I turns out I did some of my testing against the wrong copy of libcasper.so; passing stderr on LOG_PERROR actually *does* hold the parent's stderr stream hostage across daemon[fd]. That makes sense, given that passing fds as SCM_RIGHTS behaves like dup() in the way the underlying kernel objects are managed. I don't think it should change the plan here, but seemed worth noting that processes using LOG_PERROR could still have the same issue as dhclient today.

Remove cap_close_stdio() and pass stderr within cap_syslog

Simplify openlog() control flow, only dup existing stderr if LOG_PERROR
isn't already in use.

Avoid reassigning stderr if the dup of the existing descriptor failed

In D18989#407594, @jah wrote:

I turns out I did some of my testing against the wrong copy of libcasper.so; passing stderr on LOG_PERROR actually *does* hold the parent's stderr stream hostage across daemon[fd]. That makes sense, given that passing fds as SCM_RIGHTS behaves like dup() in the way the underlying kernel objects are managed.
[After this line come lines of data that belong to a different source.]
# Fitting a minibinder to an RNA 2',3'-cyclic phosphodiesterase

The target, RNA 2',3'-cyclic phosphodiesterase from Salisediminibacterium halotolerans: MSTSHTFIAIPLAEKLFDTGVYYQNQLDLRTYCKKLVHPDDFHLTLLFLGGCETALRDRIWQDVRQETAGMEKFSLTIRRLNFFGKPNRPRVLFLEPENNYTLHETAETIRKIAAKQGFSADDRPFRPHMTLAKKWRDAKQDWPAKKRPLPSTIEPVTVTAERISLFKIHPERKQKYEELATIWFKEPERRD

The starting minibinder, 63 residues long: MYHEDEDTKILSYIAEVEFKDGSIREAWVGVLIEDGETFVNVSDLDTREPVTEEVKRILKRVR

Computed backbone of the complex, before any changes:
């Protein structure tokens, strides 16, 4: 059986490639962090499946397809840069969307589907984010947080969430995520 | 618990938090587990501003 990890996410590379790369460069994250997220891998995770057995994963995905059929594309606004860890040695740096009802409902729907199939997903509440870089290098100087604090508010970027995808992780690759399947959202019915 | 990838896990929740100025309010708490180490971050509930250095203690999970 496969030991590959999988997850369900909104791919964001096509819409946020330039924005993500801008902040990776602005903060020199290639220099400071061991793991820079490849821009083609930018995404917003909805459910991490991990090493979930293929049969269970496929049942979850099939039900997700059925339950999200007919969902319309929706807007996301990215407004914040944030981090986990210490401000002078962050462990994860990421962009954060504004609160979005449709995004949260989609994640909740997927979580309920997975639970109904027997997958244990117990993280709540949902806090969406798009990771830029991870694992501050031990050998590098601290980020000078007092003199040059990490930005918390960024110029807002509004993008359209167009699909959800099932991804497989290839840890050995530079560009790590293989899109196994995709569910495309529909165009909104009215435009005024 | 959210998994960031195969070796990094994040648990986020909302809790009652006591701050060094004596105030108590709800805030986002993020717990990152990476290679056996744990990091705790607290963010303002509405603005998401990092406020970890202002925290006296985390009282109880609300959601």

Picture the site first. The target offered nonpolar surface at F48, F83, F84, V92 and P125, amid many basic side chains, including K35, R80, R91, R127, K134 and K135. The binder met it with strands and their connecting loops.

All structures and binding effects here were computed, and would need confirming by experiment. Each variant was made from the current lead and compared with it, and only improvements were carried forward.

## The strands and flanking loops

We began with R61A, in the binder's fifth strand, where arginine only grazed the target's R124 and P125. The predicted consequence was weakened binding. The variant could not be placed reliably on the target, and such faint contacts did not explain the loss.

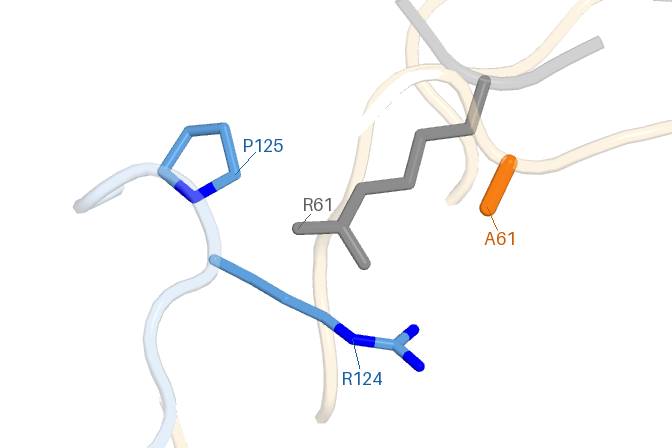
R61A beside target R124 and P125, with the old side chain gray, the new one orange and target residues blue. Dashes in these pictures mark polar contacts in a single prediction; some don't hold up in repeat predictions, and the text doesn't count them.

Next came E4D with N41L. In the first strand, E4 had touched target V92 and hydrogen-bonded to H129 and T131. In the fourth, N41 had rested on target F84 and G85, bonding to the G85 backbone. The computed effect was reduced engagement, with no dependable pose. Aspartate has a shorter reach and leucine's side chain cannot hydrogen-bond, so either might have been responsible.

I don't think it should change the plan here, but seemed worth noting that processes using LOG_PERROR could still have the same issue as dhclient today.

Indeed, I would have expected the problem to persist if LOG_PERROR is used.

Having thought about this further, I now believe that the "real" solution would be to have the cap_syslog only handle maintaining the connection to syslogd. That is, in the regular case cap_syslog(3) should write directly to a socket provided by the service. Not only does this handle the LOG_PERROR problem, it avoids the substantial overhead of sending log messages through multiple sockets. This is however quite a lot of work to implement and probably requires refactoring the libc syslog() implementation. I think this is patch is a fine solution until that work is done.

lib/libcasper/services/cap_syslog/cap_syslog.c
164

I think dnvlist_take_descriptor() would be more appropriate. The _get flavour dup()s the copy in the nvlist itself and returns that, so _take avoids an extra system call.

168

I'd suggest casting the return value of dup() and dup2() to void to indicate that we're intentionally ignoring the return values.

lib/libcasper/services/cap_syslog/cap_syslog.c
164

I thought nvlist_add_descriptor() was the only one that does any dup'ing?
The manpage at least indicates that [d]nvlist_get_descriptor() returns an immutable descriptor still owned by the nvlist (which should be fine here since we're just going to dup2() to stderr anyway). With dnvlist_take_descriptor(), we'd also need to close() the returned fd.

lib/libcasper/services/cap_syslog/cap_syslog.c
164

Sorry, you're right.

Designate ignored return values

This revision is now accepted and ready to land.Feb 3 2019, 7:36 PM
oshogbo requested changes to this revision.Feb 5 2019, 8:33 AM
oshogbo added inline comments.
lib/libcasper/services/cap_syslog/cap_syslog.c
91

This is incorrect according to style 9.

170

Dose it work?
While changing those descriptors you may change internal Casper descriptors. This is why you should have the CASPER_SERVICE_STDIO to reserve those descriptors.

This revision now requires changes to proceed.Feb 5 2019, 8:33 AM

@markj The cap_fileargs have the STDIO because people do very strange hacks. For example wc /dev/fd/0 or open('/dev/fd/0') or open('/dev/stdio'). We also don't close any descriptors because people do stuff like wc <(ls) which is translated to wc /dev/fd/3.

oshogbo added inline comments.
lib/libcasper/services/cap_syslog/cap_syslog.c
170

Oh sorry I forgot that Casper reserve those for you. Doing /dev/null on them. Sorry LGTM.

This revision is now accepted and ready to land.Feb 5 2019, 8:39 AM
This revision was automatically updated to reflect the committed changes.